Unified Attention Modeling for Efficient Free-Viewing and Visual Search via Shared Representations
This work addresses computational efficiency for human attention modeling in computer vision, though it is incremental as it builds upon an existing transformer-based method.
The paper tackled the problem of whether free-viewing and visual search attention models can share a common representation, and found that a model trained on free-viewing can transfer to visual search with only a 3.86% performance drop in predicted fixation scanpaths, while reducing computational costs by 92.29% in GFLOPs and 31.23% in parameters.

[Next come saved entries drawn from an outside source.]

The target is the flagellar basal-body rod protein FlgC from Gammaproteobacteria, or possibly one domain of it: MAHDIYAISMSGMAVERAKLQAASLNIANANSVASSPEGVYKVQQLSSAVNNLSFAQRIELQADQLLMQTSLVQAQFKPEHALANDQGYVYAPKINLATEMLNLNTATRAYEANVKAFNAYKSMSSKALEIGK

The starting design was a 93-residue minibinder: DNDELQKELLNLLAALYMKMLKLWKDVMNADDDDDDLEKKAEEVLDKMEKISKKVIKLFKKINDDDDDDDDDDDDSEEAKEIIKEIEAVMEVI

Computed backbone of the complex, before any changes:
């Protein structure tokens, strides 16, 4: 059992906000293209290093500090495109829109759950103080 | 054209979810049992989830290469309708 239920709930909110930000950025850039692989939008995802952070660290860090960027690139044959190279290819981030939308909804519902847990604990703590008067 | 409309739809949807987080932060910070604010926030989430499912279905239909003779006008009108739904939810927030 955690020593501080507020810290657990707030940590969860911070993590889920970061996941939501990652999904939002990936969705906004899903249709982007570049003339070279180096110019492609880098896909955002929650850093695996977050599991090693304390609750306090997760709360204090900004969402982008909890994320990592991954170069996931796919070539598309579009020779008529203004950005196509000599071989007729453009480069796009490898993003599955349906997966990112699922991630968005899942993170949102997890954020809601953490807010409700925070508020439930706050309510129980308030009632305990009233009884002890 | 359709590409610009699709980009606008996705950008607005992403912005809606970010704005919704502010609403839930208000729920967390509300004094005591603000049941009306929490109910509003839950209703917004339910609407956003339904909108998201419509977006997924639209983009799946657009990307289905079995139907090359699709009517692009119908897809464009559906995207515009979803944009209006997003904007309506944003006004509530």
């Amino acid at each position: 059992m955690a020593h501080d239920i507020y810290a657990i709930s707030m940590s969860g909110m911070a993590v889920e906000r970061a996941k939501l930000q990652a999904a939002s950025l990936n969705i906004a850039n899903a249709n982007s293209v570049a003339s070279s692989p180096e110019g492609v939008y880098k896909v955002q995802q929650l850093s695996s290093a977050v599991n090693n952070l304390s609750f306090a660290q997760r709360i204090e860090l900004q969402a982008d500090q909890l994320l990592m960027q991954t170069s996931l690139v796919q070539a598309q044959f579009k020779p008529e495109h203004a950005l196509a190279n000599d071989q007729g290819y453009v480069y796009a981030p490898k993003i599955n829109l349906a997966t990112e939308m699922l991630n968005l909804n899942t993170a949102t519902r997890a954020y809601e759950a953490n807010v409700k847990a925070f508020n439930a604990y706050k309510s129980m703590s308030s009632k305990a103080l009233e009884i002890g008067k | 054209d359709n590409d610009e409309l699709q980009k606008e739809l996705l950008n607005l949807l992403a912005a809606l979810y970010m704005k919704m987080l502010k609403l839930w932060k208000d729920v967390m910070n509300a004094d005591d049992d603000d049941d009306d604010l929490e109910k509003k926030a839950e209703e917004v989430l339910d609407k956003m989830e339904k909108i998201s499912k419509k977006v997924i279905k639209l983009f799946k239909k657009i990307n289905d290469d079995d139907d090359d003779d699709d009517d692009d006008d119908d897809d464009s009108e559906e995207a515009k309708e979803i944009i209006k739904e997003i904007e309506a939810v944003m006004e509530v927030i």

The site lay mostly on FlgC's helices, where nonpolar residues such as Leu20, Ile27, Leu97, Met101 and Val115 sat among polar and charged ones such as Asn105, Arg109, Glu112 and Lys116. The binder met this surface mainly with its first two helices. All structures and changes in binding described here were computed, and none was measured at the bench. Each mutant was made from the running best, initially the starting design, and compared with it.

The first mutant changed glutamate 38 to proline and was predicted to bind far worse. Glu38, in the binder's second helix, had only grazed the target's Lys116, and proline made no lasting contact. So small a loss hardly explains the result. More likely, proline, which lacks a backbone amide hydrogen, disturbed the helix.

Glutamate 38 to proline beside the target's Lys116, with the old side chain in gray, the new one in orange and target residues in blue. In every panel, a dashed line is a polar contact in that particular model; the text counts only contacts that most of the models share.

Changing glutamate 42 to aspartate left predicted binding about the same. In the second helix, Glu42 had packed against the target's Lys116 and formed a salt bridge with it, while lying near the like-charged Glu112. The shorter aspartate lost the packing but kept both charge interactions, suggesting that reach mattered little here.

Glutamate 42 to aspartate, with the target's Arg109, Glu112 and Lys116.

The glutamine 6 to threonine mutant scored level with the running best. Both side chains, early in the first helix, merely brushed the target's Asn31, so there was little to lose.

Computational human attention modeling in free-viewing and task-specific settings is often studied separately, with limited exploration of whether a common representation exists between them. This work investigates this question and proposes a neural network architecture that builds upon the Human Attention transformer (HAT) to test the hypothesis. Our results demonstrate that free-viewing and visual search can efficiently share a common representation, allowing a model trained in free-viewing attention to transfer its knowledge to task-driven visual search with a performance drop of only 3.86% in the predicted fixation scanpaths, measured by the semantic sequence score (SemSS) metric which reflects the similarity between predicted and human scanpaths. This transfer reduces computational costs by 92.29% in terms of GFLOPs and 31.23% in terms of trainable parameters.